Why Are Prior Authorizations Increasing?
The trend towards increased prior authorization requirements is linked to the rising cost of healthcare, particularly for newer and more expensive medications like GLP-1s. These drugs, while effective, are subject to greater scrutiny from insurance companies. Even low-cost generic drugs aren’t immune to the process, adding to the frustration.
Navigating the System: Practical Steps for Patients
While the system isn’t ideal, patients can take steps to minimize the impact of prior authorization requirements:
Grasp Your Renewal Dates
Contact your insurance company or pharmacy benefit manager to determine when your prior authorizations expire. Proactive tracking can prevent unexpected disruptions in treatment.
Don’t Delay Requests
Initiate the prior authorization process well before your current prescription runs out. Allow ample time for potential delays.
Expedited Reviews
If your health is at risk, ask your doctor to request an expedited review. Federal regulations now require quicker decisions for urgent requests, though this doesn’t yet apply to all medications.
Explore Alternatives
Discuss alternative treatment options with your doctor. Your insurance plan’s formulary may have different requirements for different medications.
Appeal Denials
Don’t hesitate to appeal a denial. Research suggests that approximately half of all appeals are successful. Provide detailed documentation to support your case, including evidence that other treatments have been ineffective.
New Federal Rules and Future Outlook
A federal rule that took effect on January 1, 2026, aims to streamline the prior authorization process for Medicare Advantage, Medicaid and Children’s Health Insurance Program plans, requiring quicker decisions on requests. However, the rule doesn’t currently cover medications, leaving a significant gap in patient protections. Experts like Miranda Yaver of the University of Pittsburgh suggest that systemic changes are needed to address the root causes of the problem, but political will remains a significant hurdle.

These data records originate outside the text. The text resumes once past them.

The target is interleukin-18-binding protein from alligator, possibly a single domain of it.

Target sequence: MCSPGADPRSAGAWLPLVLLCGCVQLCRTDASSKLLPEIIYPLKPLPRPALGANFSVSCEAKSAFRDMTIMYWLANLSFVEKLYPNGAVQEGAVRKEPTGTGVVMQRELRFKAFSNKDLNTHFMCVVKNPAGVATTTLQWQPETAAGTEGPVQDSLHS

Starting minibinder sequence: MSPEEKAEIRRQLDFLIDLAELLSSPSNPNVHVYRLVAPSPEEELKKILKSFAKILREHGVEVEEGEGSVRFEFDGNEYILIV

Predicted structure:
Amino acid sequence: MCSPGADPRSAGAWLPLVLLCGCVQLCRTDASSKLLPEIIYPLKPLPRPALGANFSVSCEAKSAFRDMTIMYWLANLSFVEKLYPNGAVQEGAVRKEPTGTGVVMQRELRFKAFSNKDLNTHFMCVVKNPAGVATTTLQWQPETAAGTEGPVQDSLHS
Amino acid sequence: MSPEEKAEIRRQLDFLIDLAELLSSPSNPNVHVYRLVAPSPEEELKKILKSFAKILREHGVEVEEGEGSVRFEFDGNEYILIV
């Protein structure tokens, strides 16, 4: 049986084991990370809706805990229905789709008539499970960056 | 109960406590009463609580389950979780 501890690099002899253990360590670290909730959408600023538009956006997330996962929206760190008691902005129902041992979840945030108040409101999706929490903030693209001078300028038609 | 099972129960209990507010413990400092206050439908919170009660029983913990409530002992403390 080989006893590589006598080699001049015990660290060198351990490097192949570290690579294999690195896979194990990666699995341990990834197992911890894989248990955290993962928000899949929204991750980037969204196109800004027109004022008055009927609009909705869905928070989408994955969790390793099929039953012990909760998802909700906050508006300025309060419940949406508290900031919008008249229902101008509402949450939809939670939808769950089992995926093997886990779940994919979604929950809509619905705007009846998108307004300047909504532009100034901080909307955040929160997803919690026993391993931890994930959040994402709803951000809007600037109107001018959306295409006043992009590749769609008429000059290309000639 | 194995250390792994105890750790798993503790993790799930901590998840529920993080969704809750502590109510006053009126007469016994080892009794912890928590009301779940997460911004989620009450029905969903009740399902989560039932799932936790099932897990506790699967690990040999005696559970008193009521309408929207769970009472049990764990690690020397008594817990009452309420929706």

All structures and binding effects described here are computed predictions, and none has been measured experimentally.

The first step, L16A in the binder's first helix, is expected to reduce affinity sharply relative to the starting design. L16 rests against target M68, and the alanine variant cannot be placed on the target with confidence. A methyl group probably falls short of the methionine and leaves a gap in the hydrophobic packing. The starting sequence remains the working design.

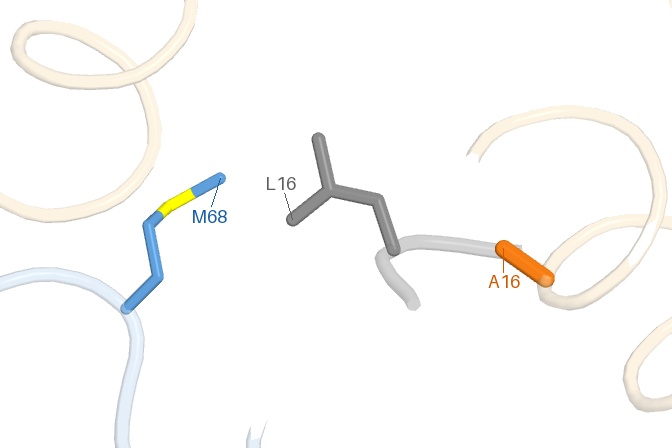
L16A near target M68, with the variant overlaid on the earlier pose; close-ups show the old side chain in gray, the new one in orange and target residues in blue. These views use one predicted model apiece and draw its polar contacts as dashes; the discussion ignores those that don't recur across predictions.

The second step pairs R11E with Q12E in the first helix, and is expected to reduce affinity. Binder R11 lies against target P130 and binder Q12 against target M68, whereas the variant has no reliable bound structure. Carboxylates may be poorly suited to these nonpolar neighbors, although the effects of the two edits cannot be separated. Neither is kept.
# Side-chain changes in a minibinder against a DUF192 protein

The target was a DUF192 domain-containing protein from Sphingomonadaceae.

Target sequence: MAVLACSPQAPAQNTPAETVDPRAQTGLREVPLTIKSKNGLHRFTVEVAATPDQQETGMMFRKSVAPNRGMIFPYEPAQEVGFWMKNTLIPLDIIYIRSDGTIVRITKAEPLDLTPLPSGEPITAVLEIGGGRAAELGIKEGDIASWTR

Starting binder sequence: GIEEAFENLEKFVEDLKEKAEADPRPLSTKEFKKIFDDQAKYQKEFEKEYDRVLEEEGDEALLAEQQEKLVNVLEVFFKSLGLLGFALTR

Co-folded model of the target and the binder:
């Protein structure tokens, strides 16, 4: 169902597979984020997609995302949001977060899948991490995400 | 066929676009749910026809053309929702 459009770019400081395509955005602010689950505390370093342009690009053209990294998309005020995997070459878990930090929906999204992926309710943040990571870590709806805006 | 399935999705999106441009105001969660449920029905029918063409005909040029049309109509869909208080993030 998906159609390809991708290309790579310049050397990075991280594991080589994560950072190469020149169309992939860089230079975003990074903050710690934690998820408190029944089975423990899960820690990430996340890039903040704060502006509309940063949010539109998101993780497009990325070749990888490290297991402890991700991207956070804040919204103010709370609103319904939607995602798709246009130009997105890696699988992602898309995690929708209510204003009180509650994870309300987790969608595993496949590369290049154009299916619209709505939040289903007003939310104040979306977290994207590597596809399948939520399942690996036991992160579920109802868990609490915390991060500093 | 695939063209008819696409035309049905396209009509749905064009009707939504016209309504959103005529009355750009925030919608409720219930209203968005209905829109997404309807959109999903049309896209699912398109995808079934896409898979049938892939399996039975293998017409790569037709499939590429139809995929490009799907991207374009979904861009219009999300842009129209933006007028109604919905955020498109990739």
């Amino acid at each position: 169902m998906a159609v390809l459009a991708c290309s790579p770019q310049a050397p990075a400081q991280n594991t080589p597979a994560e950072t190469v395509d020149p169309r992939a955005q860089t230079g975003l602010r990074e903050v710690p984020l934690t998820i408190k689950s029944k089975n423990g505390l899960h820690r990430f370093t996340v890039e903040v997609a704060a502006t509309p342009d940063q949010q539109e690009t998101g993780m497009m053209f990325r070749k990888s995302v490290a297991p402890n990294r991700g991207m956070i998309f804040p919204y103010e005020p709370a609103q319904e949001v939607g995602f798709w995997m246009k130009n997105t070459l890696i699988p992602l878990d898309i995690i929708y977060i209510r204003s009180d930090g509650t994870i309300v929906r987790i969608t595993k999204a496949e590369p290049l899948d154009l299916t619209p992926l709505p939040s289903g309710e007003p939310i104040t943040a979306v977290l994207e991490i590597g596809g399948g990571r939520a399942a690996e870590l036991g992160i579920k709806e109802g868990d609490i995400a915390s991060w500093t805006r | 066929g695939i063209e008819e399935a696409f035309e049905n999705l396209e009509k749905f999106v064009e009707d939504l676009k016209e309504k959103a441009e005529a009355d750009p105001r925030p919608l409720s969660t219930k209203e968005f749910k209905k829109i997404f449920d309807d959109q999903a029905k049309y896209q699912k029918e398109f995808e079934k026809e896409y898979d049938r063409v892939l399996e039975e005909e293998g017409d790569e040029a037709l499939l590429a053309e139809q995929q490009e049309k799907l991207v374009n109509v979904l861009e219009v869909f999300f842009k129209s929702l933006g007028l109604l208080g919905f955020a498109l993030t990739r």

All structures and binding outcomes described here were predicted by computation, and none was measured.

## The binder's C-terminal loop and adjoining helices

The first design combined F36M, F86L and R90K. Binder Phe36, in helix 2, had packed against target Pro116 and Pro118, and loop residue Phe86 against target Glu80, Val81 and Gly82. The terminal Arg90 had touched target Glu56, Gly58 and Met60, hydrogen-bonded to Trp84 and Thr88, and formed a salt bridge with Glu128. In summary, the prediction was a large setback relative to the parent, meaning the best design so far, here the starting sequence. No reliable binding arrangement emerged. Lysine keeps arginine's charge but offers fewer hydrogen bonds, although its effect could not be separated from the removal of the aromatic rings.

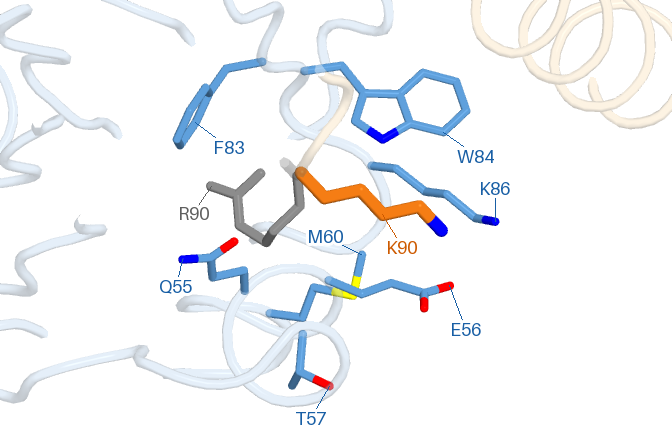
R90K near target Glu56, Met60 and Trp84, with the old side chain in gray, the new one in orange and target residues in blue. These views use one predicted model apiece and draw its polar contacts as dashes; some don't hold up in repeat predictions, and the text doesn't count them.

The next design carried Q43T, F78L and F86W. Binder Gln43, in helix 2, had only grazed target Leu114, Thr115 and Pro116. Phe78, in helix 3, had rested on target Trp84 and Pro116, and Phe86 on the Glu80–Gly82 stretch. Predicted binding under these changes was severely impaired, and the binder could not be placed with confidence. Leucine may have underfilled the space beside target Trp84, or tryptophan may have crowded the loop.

FAQ: Prior Authorization Explained
- What is a pharmacy benefit manager (PBM)? A third-party company that manages prescription drug benefits on behalf of health insurers.
- Can my doctor override a prior authorization denial? Not typically. The process usually requires an appeal to the insurance company or PBM.
- What if I need immediate access to medication? Ask your doctor about requesting an emergency supply while the prior authorization is pending.
- Where can I discover more information about prior authorization? KFF Health News (https://kffhealthnews.org/) and the American Medical Association (https://www.ama-assn.org/) offer valuable resources.
Did you know? You have the right to appeal a prior authorization denial. Don’t give up if your initial request is rejected.
Pro Tip: Keep a detailed record of all communication with your insurance company, pharmacy, and doctor regarding prior authorizations.